Rupture de caténaire à la SNCF: un jeu qui aurait mal tourné !

LePost ne doute de rien…
Le site des rebelles du journal Le Monde ne s’embarrasse pas du conditionnel.

Le 5/11/2008, à la veille d’une grève qui souligne le contexte de sérénité syndicale à la SNCF, la rédaction de LePost affirme qu’il ne s’agissait que de tirs anodins, mais en mettant en cause la gendarmerie qui lui aurait fait ses confidences. L’ennui, c’est que l’interlocuteur est anonyme et qu’il n’est pas aussi affirmatif que le site. Pourquoi celui-ci saute-t-il aussi allégrement aux conclusions ? Qui dissimule-t-il ?
Que nous assure-t-il, comme s’il savait mieux que la gendarmerie ?
« Sur Le Post, la gendarmerie confirme que ce ne sont pas des tirs de chasseurs qui ont
bloqué une bonne partie du TGV (lien) Atlantique samedi. »
Il admet facilement que « La pagaille générale qu'ont vécu plusieurs centaines de passagers du TGV Atlantique samedi était bien due à des tirs. »
Mais alors, qui ?
"Des personnes qui s'amusaient à tirer avec une arme à feu près de Marcoussis, dans l'Essonne, samedi, ont touché un fil caténaire, ce qui a provoqué la panne à la SNCF", explique au Post la brigade de recherches de la gendarmerie de Palaiseau ce mercredi. » De bons tireurs… Et un drôle de jeu !
« Qui sont ces personnes? »
"On ne sait pas.
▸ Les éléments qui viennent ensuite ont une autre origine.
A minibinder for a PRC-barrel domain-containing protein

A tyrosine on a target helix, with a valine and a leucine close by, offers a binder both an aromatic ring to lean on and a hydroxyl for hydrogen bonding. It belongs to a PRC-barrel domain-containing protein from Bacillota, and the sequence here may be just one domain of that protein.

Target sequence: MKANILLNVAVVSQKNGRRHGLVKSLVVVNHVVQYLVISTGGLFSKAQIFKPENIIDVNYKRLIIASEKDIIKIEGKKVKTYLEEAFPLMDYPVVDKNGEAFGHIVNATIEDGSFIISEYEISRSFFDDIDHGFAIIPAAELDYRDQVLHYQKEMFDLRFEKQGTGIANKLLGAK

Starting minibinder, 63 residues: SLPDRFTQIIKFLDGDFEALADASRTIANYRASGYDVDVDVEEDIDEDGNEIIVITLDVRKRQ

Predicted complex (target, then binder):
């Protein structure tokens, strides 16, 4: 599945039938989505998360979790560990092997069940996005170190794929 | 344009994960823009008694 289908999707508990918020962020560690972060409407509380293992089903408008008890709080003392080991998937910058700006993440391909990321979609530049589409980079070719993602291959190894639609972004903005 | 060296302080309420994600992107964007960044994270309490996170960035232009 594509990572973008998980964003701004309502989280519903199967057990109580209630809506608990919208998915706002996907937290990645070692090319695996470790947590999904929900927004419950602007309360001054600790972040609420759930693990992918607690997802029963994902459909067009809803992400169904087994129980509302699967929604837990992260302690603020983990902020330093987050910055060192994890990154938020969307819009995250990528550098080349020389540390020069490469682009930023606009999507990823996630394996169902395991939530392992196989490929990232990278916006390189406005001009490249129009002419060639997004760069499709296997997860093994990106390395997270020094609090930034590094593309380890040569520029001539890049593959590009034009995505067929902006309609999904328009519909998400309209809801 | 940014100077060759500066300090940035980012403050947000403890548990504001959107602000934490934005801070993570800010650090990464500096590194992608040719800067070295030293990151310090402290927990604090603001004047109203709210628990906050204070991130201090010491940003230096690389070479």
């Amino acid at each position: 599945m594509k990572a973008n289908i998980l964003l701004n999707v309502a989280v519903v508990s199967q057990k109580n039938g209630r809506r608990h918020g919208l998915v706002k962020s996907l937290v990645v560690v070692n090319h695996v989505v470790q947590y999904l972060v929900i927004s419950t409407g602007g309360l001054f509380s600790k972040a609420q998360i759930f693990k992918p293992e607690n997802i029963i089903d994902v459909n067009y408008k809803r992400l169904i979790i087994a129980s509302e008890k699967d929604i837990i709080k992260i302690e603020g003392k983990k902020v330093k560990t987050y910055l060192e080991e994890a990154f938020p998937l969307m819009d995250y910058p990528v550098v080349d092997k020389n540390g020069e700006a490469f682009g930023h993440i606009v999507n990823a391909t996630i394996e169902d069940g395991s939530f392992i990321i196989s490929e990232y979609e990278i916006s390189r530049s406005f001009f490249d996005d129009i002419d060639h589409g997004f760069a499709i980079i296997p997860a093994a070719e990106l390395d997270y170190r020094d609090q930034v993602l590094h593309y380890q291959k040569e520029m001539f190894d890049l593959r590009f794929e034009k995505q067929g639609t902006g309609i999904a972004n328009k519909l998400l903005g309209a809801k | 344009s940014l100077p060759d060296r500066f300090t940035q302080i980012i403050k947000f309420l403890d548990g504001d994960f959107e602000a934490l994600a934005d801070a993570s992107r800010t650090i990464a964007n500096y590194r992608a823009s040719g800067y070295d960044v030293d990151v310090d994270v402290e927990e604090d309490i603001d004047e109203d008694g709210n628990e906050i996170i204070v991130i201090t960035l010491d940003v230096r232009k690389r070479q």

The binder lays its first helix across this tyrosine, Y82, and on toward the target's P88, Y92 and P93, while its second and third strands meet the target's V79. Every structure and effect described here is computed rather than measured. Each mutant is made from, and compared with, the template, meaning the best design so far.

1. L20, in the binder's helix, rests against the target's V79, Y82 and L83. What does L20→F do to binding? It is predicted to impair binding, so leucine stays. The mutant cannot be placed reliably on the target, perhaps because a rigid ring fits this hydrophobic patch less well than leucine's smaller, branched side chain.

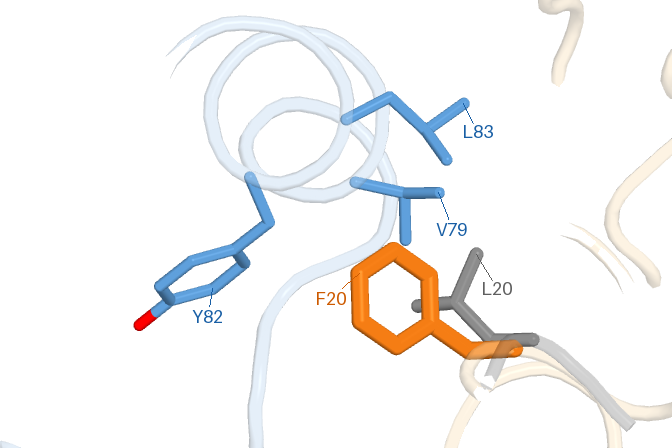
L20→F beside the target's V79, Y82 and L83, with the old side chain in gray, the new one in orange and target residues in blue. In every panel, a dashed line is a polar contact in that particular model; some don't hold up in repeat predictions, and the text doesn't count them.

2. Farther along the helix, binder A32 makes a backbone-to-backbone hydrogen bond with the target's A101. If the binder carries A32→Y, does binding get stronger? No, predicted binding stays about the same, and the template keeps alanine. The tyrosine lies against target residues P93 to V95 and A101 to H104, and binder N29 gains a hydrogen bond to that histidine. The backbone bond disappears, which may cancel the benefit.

Nous n'avons pas encore suffisamment d'éléments probants sur les auteurs des tirs" répond la gendarmerie au Post. On ne sait pas mais LePost peut néanmoins conclure…
« C'était donc un jeu? » Le ‘donc’ souligne la hâte du journaliste prompt à la déduction…« Oui. Le lampadaire qui était visé par ceux qui s'amusaient à tirer a été touché 2 fois par des munitions de calibre 30.30. "Une chose est sûre: ce n'est pas le TGV qui était visé", ironise la gendarmerie de Palaiseau sur Le Post. Nous sommes heureux d’apprendre du Post que la gendarmerie partage son sens particulier de l’humour…

Concernant l’arme, le journaliste d’investigation ( !) se tourne vers Le Parisien : clairement, LePost mène son enquête par téléphone et auprès de ses confrères… Se rendre à 30 km de Paris pour çà ? Et que lit-il pour nous dans la presse?
« C'est une arme de 5ème catégorie, en vente libre avant 1995,
généralement utilisée pour du tir de loisir plutôt que pour la chasse.(lien) » Mais aussi pour du tir de précision sur fil de caténaire.
La question « Où en est l'enquête? » ne trahit aucune anxiété sur la progression des investigations…
" Les recherches se poursuivent, notamment auprès du voisinage. Les résultats de diverses analyses (balistiques, éventuelles traces d'ADN ou d'empreintes digitales) sont attendus."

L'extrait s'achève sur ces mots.